Abstract

The photothermal superhydrophobic coating has garnered considerable attention owing to its captivating and promising deicing applications in an eco-friendly and efficient way. However, designing an active-deicing nanocoating with both mechanical stability, superhydrophobicity, and photothermal performance from molecular structure remains a challenge. Herein, a robust epoxy (EP)&polysiloxane (PS) photothermal superhydrophobic coating (EP&PS-PSC) is constructed by combining hydrophilic EP and hydrophobic PS along with graphene nanosheets via phase separation and swelling treatment strategy. Notably, polar epoxy with lower volume shrinkage can effectively inhibit swelling-type polymers to achieve subsequent micro-/nanostructures construction. Besides, the epoxy can also provide strong interaction interactions between the micro-/nanostructures.

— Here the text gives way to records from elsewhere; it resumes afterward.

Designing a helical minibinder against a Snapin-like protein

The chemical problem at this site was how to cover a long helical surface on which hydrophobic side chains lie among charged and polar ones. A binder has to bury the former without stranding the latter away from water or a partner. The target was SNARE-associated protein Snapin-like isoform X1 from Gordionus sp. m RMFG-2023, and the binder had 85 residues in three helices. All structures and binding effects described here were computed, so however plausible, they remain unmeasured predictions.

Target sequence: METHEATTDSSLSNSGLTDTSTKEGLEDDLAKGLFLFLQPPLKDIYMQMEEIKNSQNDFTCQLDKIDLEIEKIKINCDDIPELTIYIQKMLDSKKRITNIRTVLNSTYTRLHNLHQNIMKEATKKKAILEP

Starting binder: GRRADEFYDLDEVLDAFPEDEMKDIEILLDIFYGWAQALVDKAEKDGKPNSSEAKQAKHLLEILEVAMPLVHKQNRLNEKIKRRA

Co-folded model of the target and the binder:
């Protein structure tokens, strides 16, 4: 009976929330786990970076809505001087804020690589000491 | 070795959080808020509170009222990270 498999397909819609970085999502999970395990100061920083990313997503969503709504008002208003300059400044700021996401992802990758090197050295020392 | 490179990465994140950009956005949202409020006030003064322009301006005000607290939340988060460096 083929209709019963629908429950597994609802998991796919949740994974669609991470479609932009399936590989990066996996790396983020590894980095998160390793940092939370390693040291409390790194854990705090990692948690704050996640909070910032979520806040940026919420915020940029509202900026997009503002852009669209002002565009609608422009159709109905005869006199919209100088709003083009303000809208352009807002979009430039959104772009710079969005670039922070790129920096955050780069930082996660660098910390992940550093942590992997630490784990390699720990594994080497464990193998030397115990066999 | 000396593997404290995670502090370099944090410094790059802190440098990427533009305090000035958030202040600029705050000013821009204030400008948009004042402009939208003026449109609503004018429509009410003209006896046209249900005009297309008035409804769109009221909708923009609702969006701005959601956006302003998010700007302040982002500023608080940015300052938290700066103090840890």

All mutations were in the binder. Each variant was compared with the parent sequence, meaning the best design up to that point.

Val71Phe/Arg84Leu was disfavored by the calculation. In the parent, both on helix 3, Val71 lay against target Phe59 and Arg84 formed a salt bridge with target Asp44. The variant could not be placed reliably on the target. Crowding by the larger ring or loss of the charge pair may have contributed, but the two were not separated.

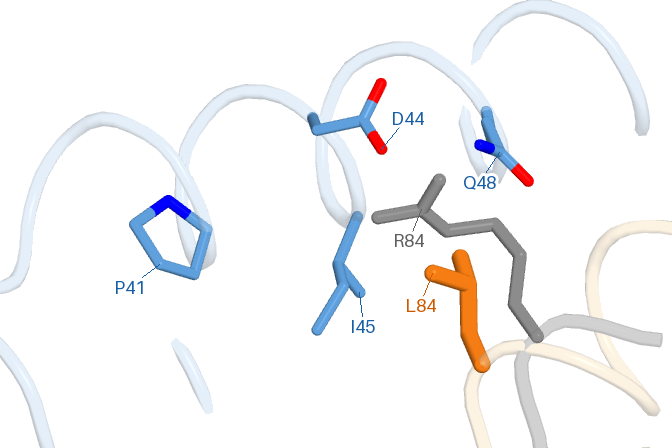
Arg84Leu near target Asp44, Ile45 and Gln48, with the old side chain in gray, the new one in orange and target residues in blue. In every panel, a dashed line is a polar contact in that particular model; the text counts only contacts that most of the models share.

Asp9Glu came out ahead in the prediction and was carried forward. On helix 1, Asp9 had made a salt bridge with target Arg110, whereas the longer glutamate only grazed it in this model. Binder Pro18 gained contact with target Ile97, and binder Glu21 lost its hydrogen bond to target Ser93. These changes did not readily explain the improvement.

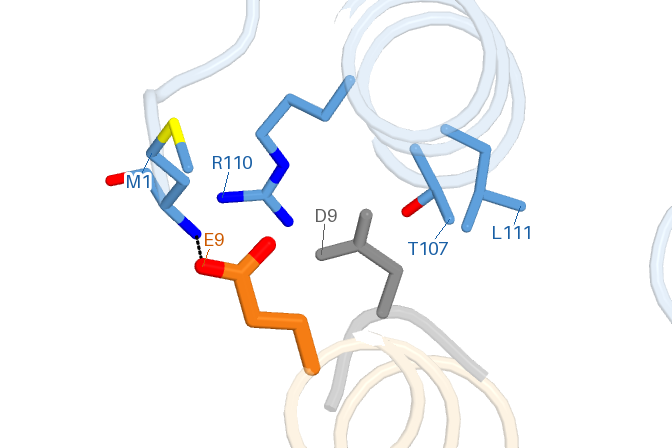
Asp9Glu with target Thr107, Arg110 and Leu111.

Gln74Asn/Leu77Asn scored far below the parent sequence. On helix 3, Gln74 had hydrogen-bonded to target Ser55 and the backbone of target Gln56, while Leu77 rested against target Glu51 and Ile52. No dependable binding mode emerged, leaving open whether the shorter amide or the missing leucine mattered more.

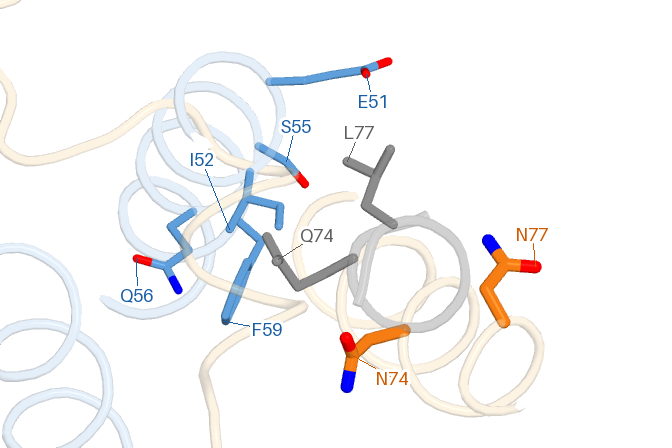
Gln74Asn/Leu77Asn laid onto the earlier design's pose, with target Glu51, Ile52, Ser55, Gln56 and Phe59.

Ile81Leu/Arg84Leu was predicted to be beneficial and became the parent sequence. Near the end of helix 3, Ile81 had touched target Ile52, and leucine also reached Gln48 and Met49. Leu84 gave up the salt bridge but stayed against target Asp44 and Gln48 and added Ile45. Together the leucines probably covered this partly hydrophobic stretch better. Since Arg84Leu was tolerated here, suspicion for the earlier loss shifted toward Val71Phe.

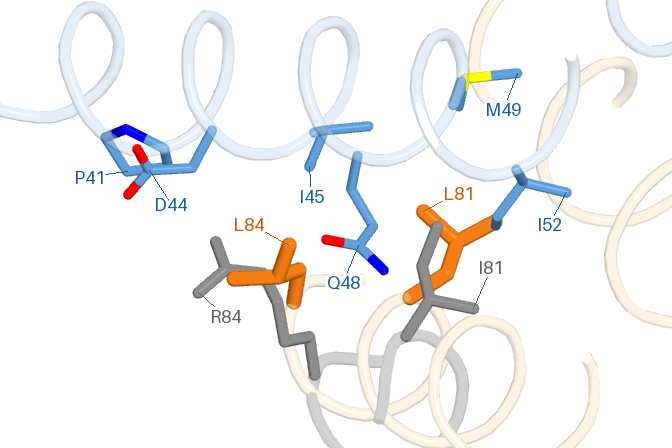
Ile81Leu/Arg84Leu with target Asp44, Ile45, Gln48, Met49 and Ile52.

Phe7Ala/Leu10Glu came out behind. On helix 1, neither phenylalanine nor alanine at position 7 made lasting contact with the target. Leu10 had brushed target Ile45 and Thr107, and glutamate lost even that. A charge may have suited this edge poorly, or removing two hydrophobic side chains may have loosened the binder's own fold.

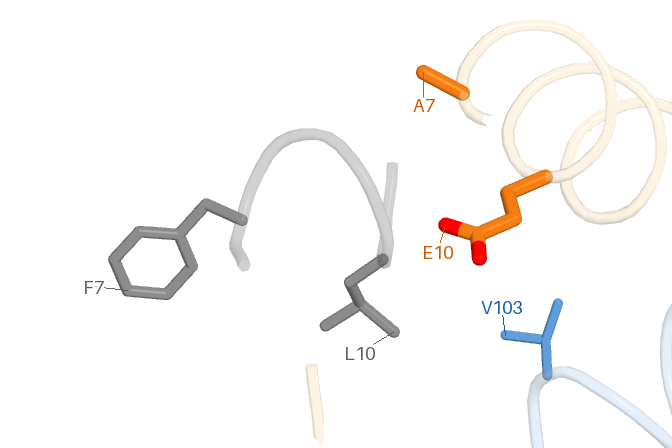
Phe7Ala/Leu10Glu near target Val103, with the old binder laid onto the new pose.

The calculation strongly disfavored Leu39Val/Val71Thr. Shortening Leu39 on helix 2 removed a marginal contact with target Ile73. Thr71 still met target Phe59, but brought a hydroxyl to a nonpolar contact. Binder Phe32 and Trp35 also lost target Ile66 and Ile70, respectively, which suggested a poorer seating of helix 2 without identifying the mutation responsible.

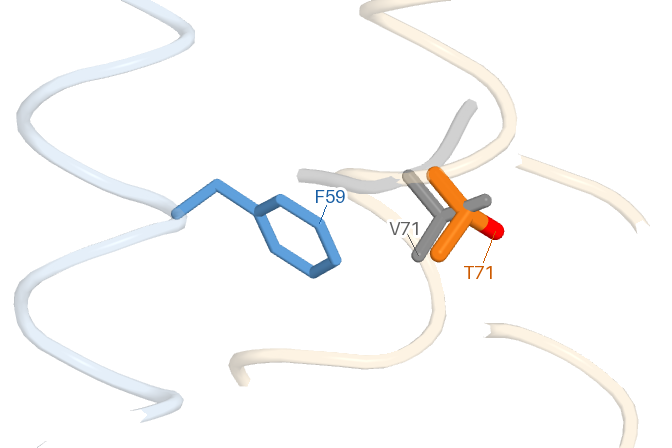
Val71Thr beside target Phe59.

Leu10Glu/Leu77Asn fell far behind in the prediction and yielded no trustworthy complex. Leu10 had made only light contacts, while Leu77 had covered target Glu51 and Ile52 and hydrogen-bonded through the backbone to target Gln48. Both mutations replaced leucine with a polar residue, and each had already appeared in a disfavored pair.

While non-polar liquid silicon rubber provides a low surface energy for achieving composite micro-/nanostructures. Furthermore, the as-prepared EP&PS-PSC exhibits exceptional mechanical stability (e.g., 100 cycled sandpaper linear abrasion with 100 g load) with a WCA of 154.9° ± 1.2° and a WSA of 4.8° ± 1.3°, which is beneficial to improve physicochemical stability and deicing performance. The combination of long-term superhydrophobicity and photothermal capability results in a maximum temperature of 59.4 °C being achieved within 400 s under standard sunlight. This work offers a novel approach for the mass production and practical application of the superhydrophobic coating in the active deicing field.